Ciò che mi ha sorpreso è che di una possibile indipendenza del Montenegro non si era quasi mai parlato. Da un giorno all'altro ci si accorge che i montenegrini preferiscono l'indipendenza (e una maggiore vicinanza all'Europa) alla compagnia dei loro cugini serbi.
Da un giorno all'altro. E l'hanno ottenuta subito.

Invece dell'indipendenza del Kosovo si parla da molto. Ma i kosovari non sono ancora riusciti a creare uno stato indipendente.
Ho sempre pensato che se c'è un popolo nei Balcani che merita l'indipendenza, quello è proprio il popolo kosovaro. Per vari motivi: perchè quasi tutto il Kosovo è popolato da albanesi che con i serbi hanno poco in comune, per motivi culturali (lingua, etnia, religione) e per motivi storici (li hanno divisi guerre sanguinose e gli scontri etnici degli anni '90).

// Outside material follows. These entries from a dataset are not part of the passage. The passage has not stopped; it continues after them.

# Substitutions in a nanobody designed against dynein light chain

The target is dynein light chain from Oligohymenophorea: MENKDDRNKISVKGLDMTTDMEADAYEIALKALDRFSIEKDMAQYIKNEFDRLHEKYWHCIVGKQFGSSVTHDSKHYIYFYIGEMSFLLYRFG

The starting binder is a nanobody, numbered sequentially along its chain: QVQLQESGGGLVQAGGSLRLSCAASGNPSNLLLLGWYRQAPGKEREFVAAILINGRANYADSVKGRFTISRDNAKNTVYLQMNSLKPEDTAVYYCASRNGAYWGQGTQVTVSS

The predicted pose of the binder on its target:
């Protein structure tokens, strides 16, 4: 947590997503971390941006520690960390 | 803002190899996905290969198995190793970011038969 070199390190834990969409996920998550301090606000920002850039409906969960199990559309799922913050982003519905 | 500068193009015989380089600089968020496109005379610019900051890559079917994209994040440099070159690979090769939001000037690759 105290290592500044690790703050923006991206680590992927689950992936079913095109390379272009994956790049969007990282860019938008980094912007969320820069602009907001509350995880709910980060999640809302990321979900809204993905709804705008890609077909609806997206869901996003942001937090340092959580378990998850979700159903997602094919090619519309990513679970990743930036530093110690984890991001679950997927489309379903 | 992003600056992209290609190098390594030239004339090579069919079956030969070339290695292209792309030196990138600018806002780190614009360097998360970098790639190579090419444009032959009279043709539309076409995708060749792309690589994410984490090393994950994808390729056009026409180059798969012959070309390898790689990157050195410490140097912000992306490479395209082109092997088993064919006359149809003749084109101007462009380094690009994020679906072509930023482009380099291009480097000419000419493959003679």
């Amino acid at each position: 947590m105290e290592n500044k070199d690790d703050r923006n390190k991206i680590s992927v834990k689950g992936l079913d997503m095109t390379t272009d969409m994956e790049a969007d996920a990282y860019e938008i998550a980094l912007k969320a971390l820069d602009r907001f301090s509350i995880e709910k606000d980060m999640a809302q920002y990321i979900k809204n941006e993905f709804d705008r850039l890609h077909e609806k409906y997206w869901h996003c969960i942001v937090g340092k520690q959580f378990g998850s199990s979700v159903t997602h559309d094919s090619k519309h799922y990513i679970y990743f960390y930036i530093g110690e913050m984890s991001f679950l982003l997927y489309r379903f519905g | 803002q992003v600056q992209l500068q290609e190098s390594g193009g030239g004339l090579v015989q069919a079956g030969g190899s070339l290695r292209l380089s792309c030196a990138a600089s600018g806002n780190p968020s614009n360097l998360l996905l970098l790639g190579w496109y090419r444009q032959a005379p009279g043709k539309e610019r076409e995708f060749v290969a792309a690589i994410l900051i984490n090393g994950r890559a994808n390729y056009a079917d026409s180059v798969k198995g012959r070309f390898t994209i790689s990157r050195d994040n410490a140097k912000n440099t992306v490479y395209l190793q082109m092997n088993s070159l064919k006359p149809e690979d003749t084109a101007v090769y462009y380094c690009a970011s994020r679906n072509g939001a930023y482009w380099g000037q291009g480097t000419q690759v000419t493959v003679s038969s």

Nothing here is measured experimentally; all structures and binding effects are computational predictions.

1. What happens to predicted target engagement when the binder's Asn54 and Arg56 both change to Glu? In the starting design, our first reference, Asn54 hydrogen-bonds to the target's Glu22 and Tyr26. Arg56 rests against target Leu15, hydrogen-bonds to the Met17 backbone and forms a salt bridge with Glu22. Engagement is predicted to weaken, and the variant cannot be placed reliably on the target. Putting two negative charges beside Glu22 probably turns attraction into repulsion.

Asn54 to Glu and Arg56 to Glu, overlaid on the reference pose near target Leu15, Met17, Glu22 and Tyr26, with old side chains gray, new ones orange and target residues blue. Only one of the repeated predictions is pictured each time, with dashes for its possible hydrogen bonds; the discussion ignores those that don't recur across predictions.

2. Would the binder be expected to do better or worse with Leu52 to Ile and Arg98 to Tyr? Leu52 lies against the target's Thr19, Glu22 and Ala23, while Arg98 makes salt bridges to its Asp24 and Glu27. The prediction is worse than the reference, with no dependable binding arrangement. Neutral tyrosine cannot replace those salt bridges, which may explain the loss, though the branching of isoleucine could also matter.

Nella guerra balcanica degli anni '90 gli albanesi del Kosovo hanno pagato un prezzo enorme, forse il prezzo più alto; e solo questo dovrebbe, secondo me, impedire che la Serbia possa esprimersi troppo. I serbi hanno danneggiato gli albanesi del Kosovo in maniera gravissima e per questo, credo, non hanno diritto di pretendere altro da una regione che, anche per quel che ha subito, ha il diritto all'autodeterminazione.

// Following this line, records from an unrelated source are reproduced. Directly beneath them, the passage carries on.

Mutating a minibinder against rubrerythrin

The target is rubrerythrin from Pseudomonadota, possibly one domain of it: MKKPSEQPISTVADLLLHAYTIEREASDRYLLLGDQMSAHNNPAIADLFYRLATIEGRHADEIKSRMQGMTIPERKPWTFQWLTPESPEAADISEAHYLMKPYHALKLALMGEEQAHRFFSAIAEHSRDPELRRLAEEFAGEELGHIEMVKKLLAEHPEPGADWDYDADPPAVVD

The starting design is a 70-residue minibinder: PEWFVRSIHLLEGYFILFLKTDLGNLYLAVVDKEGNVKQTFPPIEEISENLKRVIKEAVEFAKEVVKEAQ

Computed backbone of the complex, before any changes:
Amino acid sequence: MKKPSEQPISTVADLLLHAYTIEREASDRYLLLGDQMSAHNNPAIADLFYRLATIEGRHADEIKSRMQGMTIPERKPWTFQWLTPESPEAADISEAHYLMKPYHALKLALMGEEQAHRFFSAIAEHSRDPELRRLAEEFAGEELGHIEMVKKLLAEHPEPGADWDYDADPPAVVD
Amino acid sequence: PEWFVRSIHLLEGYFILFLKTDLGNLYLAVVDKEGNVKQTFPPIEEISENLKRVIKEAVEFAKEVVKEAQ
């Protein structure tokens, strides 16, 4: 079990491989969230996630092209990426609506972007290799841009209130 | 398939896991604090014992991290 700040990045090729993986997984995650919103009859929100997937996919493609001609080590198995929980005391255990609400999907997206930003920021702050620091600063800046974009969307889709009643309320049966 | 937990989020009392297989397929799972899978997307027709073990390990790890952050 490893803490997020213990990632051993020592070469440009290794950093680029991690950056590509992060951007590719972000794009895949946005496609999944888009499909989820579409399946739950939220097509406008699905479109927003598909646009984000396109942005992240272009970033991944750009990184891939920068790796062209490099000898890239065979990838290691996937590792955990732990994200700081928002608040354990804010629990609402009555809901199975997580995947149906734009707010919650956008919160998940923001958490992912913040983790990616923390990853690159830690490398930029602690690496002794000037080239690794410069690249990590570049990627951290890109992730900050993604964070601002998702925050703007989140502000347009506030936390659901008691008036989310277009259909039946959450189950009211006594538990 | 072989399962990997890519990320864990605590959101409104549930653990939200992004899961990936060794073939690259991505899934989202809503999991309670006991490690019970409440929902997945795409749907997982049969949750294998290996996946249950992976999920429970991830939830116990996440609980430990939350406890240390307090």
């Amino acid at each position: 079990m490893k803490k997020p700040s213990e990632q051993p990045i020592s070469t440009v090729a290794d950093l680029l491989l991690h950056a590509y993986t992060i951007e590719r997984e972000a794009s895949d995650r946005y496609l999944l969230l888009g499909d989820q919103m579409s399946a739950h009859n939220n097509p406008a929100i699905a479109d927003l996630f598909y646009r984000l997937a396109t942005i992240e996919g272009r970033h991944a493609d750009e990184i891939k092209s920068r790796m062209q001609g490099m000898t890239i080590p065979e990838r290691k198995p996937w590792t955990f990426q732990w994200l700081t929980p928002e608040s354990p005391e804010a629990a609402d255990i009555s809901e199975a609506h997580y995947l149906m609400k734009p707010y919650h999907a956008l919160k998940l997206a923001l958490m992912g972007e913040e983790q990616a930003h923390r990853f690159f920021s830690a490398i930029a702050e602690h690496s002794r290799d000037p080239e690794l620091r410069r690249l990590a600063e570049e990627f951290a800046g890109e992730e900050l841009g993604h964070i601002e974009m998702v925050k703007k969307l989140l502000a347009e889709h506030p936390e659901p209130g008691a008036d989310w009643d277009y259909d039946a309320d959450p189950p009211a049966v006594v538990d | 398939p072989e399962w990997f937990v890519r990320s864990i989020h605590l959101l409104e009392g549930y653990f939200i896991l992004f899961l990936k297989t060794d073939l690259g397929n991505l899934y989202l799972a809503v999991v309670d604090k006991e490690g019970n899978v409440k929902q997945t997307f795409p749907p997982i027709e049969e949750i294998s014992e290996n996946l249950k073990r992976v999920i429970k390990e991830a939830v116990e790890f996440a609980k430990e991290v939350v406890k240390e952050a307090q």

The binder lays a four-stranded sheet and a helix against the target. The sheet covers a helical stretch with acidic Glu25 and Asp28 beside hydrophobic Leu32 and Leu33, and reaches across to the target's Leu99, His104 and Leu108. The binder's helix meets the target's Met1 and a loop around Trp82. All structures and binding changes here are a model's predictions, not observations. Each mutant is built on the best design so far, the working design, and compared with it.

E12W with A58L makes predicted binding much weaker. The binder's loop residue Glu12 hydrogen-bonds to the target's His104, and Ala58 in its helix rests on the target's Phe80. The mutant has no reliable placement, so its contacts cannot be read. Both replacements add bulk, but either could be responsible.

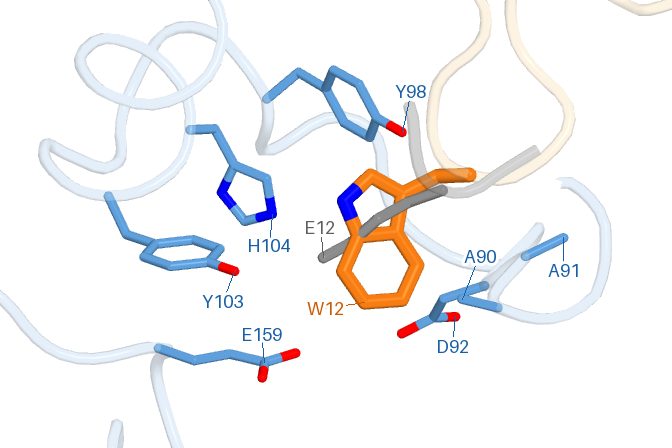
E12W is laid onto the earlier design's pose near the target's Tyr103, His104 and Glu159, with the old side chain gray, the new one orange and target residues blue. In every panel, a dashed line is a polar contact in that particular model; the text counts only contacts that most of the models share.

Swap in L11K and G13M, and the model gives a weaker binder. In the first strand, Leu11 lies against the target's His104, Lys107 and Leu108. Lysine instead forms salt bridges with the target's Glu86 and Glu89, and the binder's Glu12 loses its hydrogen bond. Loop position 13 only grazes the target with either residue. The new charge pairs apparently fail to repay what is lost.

I miei amici albanesi di Tetovo mi hanno detto che non è vero che il Kosovo è così povero. Lo è, ma anche perchè la parte più ricca di esso (il nord, nella zona della città di Mitrovica, a maggioranza serba) ha delle grandi ricchezze (anche metalli preziosi, tra cui l'oro) il cui controllo è in mano serba.

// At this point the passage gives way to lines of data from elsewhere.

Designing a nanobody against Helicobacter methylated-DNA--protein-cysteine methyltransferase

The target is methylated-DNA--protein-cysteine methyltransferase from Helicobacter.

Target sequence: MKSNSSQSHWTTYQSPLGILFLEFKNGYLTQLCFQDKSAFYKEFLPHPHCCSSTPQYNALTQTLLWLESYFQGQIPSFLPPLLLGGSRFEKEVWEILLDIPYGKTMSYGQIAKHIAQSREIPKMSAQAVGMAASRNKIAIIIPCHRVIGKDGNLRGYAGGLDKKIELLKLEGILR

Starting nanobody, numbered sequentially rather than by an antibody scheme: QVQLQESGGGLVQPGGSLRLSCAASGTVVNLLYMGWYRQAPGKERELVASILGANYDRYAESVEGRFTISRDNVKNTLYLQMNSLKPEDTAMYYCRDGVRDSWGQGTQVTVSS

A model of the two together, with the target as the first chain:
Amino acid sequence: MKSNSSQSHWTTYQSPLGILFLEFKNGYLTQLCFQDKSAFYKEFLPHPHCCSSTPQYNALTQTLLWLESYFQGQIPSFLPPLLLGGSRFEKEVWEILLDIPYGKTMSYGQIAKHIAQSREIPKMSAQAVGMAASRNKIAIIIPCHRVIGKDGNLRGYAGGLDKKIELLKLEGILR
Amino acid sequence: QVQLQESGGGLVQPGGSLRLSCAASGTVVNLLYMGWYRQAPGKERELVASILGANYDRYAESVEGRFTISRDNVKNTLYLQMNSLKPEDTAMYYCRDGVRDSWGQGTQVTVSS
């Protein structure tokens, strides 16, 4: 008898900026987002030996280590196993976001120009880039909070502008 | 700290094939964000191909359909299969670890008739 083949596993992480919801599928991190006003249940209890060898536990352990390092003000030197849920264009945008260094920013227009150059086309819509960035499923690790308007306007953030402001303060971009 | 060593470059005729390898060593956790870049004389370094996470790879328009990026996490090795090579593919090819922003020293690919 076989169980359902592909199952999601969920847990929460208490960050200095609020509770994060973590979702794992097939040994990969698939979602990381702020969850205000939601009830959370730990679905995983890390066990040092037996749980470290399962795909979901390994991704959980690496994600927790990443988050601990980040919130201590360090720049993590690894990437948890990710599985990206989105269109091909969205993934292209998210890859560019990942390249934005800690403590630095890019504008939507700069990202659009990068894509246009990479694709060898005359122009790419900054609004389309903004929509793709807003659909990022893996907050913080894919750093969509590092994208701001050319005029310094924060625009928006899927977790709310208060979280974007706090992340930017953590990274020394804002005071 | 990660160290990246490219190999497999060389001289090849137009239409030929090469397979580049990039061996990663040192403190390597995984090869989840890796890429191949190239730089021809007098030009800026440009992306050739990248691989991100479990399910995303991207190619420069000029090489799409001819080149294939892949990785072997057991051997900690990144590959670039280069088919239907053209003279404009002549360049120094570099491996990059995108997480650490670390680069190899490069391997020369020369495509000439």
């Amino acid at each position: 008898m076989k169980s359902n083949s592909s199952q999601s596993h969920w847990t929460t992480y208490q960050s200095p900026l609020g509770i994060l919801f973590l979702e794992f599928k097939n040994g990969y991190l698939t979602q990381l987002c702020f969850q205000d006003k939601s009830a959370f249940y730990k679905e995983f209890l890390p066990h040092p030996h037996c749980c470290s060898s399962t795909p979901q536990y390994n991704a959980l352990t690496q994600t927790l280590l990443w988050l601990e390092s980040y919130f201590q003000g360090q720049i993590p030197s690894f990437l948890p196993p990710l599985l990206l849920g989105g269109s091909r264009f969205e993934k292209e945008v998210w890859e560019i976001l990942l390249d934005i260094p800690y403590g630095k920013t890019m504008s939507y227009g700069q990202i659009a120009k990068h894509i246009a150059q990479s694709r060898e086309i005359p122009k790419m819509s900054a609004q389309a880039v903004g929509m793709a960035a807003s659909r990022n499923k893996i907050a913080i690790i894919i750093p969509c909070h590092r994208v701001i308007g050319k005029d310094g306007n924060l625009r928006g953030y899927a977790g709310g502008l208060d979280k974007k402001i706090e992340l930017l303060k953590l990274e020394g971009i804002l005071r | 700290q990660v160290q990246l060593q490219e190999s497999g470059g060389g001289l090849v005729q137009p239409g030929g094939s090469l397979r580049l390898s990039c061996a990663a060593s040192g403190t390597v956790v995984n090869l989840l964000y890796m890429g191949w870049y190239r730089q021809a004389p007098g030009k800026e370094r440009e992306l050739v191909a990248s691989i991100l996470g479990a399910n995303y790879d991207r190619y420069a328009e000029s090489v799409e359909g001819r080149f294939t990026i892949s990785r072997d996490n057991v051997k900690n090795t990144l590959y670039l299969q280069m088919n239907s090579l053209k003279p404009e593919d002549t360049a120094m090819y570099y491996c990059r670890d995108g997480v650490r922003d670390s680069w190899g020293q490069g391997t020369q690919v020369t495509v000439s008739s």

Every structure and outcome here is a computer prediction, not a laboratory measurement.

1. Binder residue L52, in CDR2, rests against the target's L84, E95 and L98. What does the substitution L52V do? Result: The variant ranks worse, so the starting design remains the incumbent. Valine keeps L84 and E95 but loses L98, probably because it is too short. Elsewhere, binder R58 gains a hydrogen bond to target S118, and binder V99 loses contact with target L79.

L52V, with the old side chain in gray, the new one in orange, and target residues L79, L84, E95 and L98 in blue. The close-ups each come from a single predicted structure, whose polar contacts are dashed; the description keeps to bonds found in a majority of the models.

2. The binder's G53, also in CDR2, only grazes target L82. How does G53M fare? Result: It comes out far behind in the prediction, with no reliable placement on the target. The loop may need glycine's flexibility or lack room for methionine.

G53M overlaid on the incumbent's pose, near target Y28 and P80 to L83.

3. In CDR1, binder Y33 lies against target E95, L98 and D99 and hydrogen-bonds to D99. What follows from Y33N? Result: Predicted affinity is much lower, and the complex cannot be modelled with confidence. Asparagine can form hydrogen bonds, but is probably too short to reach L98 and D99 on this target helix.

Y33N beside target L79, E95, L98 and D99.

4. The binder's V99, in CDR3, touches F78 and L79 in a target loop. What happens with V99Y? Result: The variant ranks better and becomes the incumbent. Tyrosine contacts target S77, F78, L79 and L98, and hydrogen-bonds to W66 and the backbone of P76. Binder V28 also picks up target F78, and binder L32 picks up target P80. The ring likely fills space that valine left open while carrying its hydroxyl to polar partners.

Mi hanno detto anche che è ingenuo pensare che una ragione importante da parte dei serbi per impedire l'indipendenza del Kosovo sia quella di proteggere i monasteri cristiano-ortodossi dagli albanesi kosovari che sono musulmani e che distruggerebbero quel patrimonio culturale.
E infatti sembra che i monasteri ortodossi servano, oltre che per pregare e proteggere opere d'arte religiose, anche per nascondere criminali di guerra. Sembra infatti che addirittura Mladic sia un finto frate, nascosto in qualche convento, e protetto dai diritti riservati ai luoghi di culto.

Quando da Banja Luka ho preso il treno per Sarajevo, una ragazza seduta vicino a me mi ha aiutato a leggere il quotidiano che avevo comprato a Banja Luka: un articolo con foto diceva che Mladic, il criminale di guerra più ricercato nei Balcani, era stato visto al ristorante con sua moglie, nei pressi di Banja Luka. Come a dire: i serbi non sembrano troppo intenzionati a pagare tutti i loro crimini di guerra e a consegnare i criminali di guerra, come ben sa l'ex Procuratrice del Tribunale dell'Aja, la italo-svizzera Dal Ponte, che per anni ha tentato di costringere i serbi a consegnre Mladic e Karazdic, e che ora c'ha rinunciato, trasferendosi a dirigere l'ambasciata svizzera a Buenos Aires.

Poi c'è la questione della Grande Albania, che faceva sorridere i miei amici albanesi. Questo spauracchio della Grande Albania, cioè una presunta intenzione da parte degli albanesi di formare un grande territorio che potrebbe destabilizzare i Balcani, sembra più un strumentalizzazione politica per negare l'indipendenza ad uno stato che è sempre stato un po' la Cenerentola dei Balcani, anche sotto Tito. E, infatti, come si può pensare che due stati economicamente deboli come il Kosovo e l'Albania possano mettere a rischio la sicurezza politica, culturale e economica di un' Europa Unita? Questa idea della Grande Albania veniva strumentalmente accostata al tema del terrorismo internazionale: si voleva far pensare ad una sorta di 'invasione', anche culturale, di musulmani nell'Europa cristiana.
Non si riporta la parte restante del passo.